Ici, visiblement, le nombre de séquences musicales est limité. On se surprendrait presque, d’ailleurs, à en redemander tant celles-ci sont magnifiques, enjouées, et superbement mises en scène par Ashutosh Gowariker. Le sujet est excellent, et aggrémenté de sous trames qui vont de la belle histoire d’amour (Bhuvan et la belle Gauri) à la trahison (Elizabeth Russell par rapport à son frère Andrew, mais aussi Lakha par rapport à Bhuvan et au village), en passant par la rédemption d’un Intouchable, l’amour à sens unique ressenti par Elizabeth pour Bhuvan (sans doute le seul moment "ridicule" du film)...

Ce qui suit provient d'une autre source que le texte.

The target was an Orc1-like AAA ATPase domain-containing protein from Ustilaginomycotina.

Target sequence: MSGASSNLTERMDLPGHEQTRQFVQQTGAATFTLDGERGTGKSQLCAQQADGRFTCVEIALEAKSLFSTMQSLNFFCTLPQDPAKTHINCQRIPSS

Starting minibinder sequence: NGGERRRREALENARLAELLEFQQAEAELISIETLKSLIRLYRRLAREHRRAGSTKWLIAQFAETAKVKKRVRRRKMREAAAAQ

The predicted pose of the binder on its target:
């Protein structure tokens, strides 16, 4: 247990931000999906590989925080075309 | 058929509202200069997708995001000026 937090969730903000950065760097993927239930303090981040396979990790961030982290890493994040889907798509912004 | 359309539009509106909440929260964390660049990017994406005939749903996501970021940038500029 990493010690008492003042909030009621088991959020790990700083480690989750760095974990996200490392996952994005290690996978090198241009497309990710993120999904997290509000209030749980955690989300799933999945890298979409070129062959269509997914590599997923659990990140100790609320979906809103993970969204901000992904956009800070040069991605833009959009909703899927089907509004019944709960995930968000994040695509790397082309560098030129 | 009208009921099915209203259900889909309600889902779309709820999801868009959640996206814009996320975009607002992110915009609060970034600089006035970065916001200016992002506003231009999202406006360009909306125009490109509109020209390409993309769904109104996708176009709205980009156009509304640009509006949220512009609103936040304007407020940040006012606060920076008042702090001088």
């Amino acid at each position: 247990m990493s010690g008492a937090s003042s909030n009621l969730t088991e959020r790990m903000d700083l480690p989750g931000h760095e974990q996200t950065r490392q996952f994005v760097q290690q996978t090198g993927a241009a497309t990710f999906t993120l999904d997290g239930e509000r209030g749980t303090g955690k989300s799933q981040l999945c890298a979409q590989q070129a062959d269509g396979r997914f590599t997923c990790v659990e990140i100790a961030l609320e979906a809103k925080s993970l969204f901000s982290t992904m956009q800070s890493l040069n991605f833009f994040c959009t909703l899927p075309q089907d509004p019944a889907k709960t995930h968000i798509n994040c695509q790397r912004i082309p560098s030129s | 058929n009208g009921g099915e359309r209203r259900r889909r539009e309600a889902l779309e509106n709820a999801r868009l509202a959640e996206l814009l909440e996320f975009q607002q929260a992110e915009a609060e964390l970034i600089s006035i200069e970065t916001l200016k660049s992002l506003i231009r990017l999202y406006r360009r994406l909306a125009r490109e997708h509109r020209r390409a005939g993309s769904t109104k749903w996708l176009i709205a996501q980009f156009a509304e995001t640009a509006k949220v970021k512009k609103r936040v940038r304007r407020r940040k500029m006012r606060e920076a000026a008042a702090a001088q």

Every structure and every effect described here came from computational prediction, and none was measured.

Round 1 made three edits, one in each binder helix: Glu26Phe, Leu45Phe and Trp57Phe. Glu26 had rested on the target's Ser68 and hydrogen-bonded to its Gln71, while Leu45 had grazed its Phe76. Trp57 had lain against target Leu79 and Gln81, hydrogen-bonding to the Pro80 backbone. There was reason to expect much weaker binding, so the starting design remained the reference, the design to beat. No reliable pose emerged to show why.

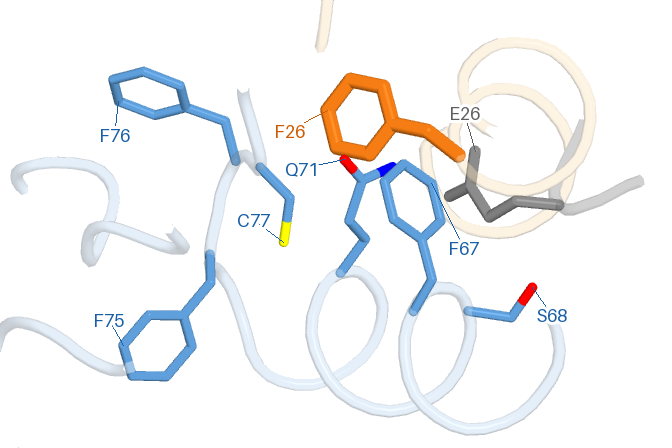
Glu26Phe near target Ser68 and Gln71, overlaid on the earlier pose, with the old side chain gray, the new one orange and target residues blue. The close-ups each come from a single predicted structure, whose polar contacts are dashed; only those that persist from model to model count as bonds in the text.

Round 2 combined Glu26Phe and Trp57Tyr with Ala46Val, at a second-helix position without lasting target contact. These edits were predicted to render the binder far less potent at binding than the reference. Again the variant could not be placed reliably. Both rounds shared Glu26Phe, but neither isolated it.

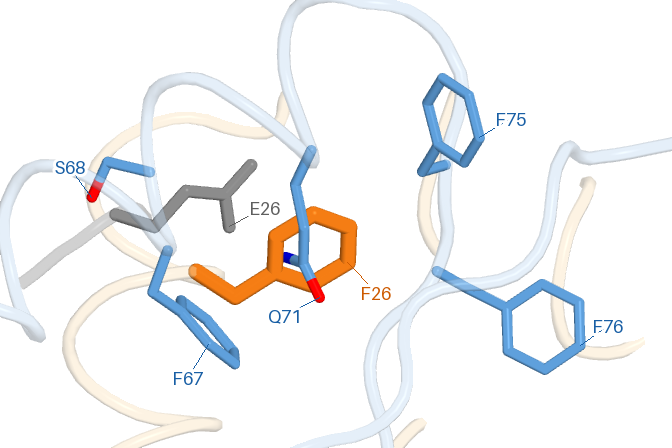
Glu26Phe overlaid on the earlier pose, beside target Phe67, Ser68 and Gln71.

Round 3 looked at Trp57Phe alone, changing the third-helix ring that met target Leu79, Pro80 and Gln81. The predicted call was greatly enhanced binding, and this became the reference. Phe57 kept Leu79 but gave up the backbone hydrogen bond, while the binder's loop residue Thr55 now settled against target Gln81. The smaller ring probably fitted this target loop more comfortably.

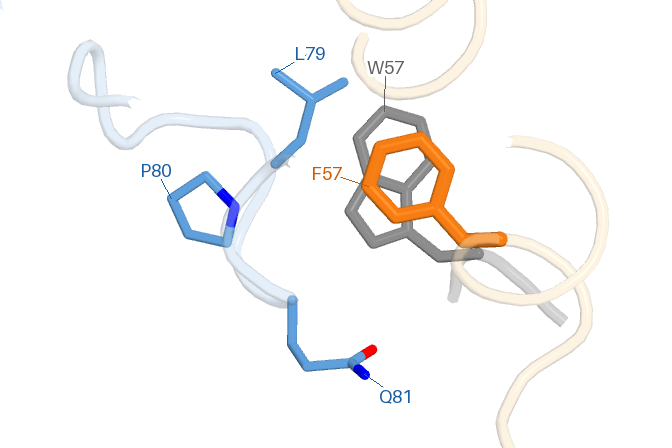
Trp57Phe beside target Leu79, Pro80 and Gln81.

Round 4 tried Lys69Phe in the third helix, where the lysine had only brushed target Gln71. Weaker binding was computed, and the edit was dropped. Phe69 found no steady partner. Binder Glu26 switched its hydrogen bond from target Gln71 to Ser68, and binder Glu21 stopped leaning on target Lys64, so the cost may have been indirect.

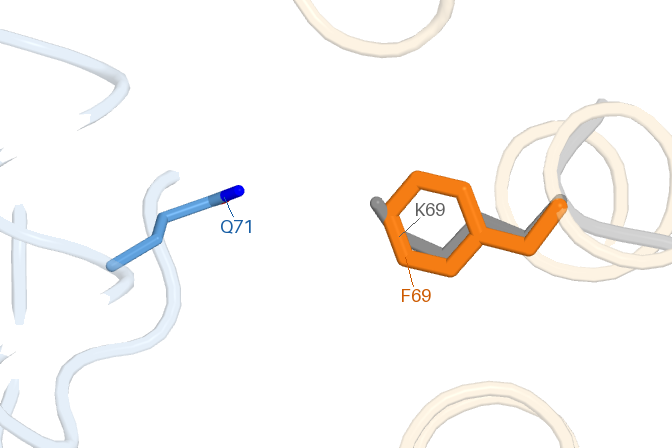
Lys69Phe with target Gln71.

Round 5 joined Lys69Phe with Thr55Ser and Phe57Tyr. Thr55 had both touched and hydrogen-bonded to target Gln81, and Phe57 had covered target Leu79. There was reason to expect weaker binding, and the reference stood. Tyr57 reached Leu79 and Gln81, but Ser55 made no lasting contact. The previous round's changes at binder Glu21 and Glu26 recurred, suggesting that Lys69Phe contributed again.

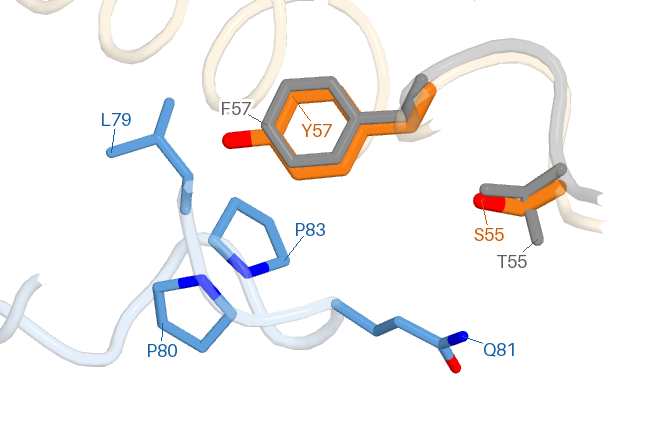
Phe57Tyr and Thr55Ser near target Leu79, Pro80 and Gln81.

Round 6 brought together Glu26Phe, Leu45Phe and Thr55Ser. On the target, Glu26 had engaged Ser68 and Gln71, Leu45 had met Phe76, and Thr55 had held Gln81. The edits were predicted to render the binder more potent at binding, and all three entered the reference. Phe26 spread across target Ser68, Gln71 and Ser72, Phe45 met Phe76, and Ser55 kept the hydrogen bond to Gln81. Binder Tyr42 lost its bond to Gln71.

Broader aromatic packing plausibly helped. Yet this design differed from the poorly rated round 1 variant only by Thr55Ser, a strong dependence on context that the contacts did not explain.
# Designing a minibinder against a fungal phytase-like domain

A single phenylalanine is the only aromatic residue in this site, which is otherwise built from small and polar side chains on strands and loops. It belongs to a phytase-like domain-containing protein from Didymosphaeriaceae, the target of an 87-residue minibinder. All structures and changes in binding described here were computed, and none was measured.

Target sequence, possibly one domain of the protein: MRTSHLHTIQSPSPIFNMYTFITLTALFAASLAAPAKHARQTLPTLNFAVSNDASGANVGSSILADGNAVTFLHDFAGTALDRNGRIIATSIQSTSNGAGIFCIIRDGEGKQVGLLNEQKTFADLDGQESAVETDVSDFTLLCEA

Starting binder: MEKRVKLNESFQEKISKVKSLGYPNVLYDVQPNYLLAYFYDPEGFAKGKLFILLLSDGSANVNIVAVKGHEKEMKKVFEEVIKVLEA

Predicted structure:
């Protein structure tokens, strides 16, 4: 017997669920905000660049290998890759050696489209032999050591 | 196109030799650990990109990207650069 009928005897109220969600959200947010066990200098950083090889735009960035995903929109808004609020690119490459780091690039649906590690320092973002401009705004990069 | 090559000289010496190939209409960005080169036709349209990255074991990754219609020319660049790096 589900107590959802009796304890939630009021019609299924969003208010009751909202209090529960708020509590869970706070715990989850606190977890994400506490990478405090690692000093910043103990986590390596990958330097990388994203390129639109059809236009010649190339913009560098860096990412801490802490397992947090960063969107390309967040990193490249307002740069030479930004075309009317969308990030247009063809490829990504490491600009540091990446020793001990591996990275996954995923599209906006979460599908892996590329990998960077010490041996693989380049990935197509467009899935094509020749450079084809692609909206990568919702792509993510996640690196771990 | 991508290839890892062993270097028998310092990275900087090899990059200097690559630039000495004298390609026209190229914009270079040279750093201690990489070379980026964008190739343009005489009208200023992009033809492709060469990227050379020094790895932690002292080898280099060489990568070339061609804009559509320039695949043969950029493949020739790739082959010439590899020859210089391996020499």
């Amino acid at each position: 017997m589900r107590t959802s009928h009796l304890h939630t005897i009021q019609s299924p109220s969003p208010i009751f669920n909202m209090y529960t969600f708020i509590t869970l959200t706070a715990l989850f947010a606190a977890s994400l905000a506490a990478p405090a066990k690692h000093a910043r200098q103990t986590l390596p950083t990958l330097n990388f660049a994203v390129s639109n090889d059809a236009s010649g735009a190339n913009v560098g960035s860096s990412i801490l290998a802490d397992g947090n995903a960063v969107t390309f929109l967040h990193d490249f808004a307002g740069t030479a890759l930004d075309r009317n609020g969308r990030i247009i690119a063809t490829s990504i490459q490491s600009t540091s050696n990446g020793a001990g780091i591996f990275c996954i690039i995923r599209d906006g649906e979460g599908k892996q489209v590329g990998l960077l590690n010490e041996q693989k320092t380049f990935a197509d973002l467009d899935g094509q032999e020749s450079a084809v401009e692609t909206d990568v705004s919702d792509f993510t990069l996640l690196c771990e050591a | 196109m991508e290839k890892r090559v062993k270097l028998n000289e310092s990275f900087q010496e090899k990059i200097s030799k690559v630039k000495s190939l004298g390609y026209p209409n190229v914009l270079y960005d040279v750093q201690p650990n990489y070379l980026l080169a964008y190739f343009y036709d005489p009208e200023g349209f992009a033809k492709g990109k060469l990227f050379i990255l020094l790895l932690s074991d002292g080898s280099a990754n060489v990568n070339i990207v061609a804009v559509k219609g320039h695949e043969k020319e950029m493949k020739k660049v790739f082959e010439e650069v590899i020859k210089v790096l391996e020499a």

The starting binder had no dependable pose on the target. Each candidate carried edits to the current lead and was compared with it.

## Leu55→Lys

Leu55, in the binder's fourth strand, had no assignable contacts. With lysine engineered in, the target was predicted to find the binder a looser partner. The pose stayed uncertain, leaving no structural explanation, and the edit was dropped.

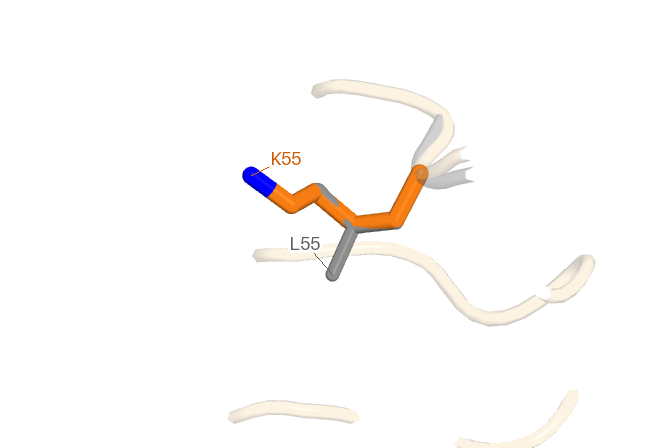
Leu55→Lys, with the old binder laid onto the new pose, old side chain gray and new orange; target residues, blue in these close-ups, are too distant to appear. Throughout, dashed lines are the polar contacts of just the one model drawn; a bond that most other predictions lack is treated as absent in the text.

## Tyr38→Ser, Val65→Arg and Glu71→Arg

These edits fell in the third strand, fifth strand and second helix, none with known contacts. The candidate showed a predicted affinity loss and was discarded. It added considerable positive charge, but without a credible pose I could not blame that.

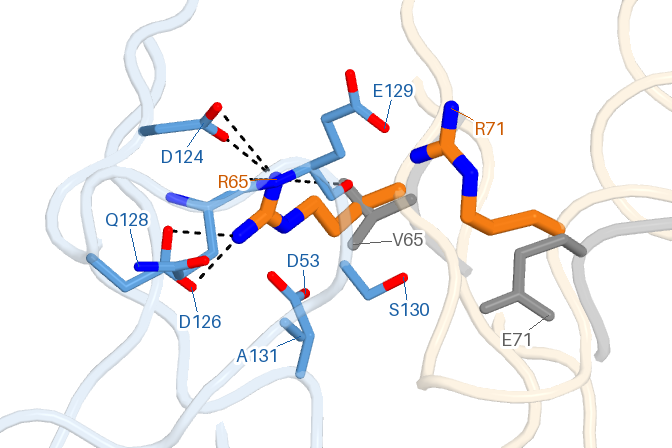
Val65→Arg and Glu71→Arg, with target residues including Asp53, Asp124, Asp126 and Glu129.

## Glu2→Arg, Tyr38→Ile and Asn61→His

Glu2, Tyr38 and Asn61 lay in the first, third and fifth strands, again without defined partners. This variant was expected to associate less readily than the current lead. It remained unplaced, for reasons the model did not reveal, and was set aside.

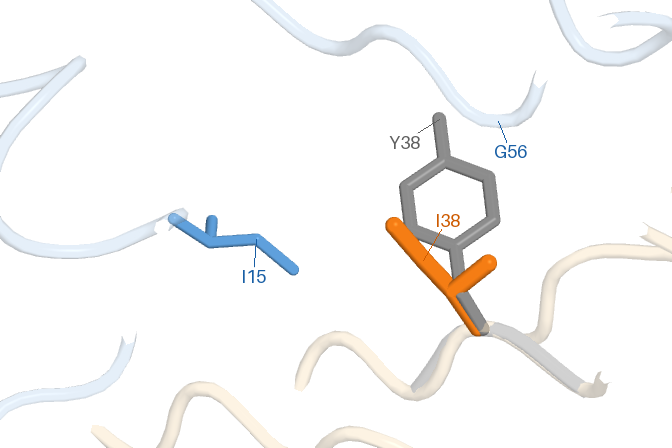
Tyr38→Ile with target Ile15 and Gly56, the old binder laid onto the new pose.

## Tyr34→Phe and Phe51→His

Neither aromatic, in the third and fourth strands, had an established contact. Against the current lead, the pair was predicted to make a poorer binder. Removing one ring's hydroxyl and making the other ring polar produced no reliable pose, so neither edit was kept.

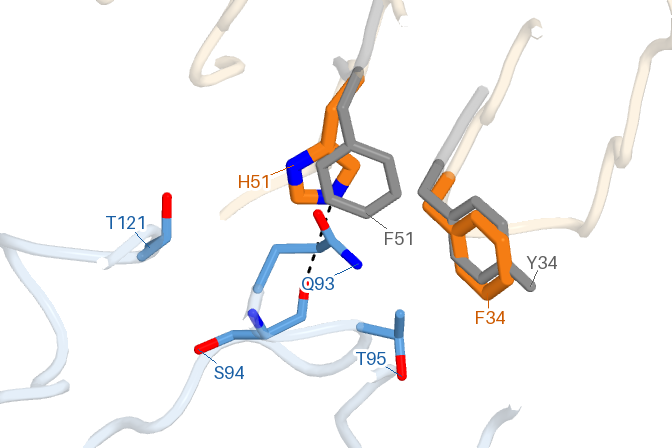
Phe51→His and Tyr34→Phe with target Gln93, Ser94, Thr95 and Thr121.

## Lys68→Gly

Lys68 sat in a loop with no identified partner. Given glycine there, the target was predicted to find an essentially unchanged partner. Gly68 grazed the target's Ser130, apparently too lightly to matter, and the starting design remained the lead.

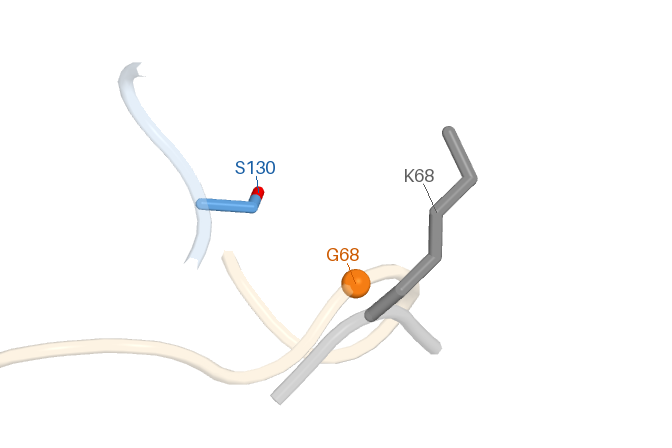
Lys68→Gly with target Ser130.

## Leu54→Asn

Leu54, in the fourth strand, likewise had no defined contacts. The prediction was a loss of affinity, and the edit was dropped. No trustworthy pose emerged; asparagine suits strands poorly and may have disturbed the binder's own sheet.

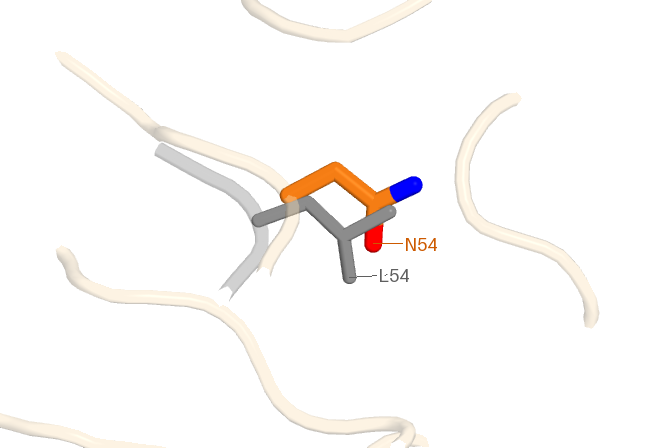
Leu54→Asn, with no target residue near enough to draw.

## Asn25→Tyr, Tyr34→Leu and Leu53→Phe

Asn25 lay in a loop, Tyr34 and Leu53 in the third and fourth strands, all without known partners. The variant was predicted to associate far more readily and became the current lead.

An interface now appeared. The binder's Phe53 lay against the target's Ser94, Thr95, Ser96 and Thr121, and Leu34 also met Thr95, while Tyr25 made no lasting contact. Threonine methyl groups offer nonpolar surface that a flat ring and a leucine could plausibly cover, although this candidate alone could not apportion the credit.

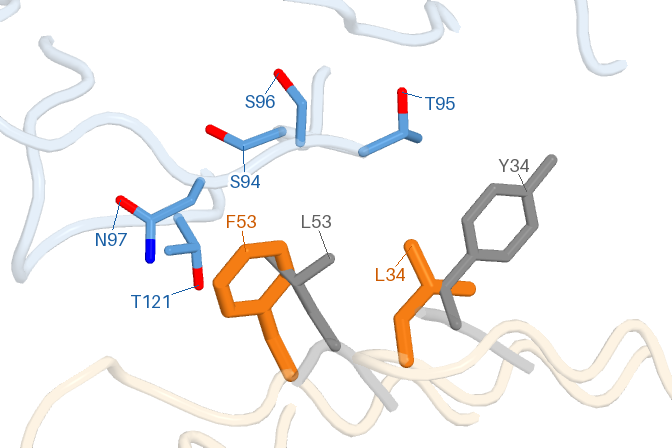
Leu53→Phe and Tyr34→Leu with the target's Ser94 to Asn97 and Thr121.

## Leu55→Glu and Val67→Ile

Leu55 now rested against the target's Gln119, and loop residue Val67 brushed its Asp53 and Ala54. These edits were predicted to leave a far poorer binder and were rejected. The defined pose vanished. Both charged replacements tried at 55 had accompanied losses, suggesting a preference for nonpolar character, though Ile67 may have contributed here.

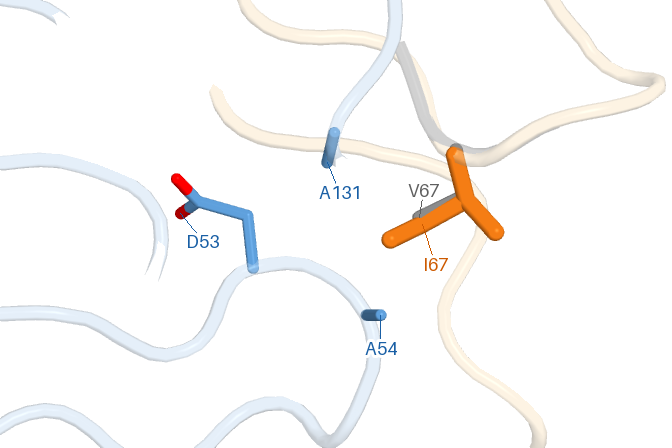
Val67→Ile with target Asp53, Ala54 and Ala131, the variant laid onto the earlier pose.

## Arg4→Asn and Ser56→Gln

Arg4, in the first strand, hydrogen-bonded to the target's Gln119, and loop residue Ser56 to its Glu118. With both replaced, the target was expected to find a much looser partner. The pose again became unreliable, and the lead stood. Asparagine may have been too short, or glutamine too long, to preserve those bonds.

Lagaan introduit moult personnages pour nous conter cette guerre iconoclaste, et les traite tous avec le même respect. De Guran, espèce d’homme des cavernes qui ne s’exprime qu’à l’aide de hurlements et de son tambour, au barbu fou qui passe son temps à insulter les british en indien, la galerie présentée ici suscite tour à tour le rire, la compassion, la curiosité, la crainte, l’excitation... Il faut dire aussi que, sur un tel format, le développement des personnages est plus que facilité - ce qui n’enpêche pas celui d’Elizabeth de sombrer dans le n’importe quoi, puisque celle-ci apprend l’indien en une demi-journée, et que son attitude est résumée aux émotions humaines les plus primitives.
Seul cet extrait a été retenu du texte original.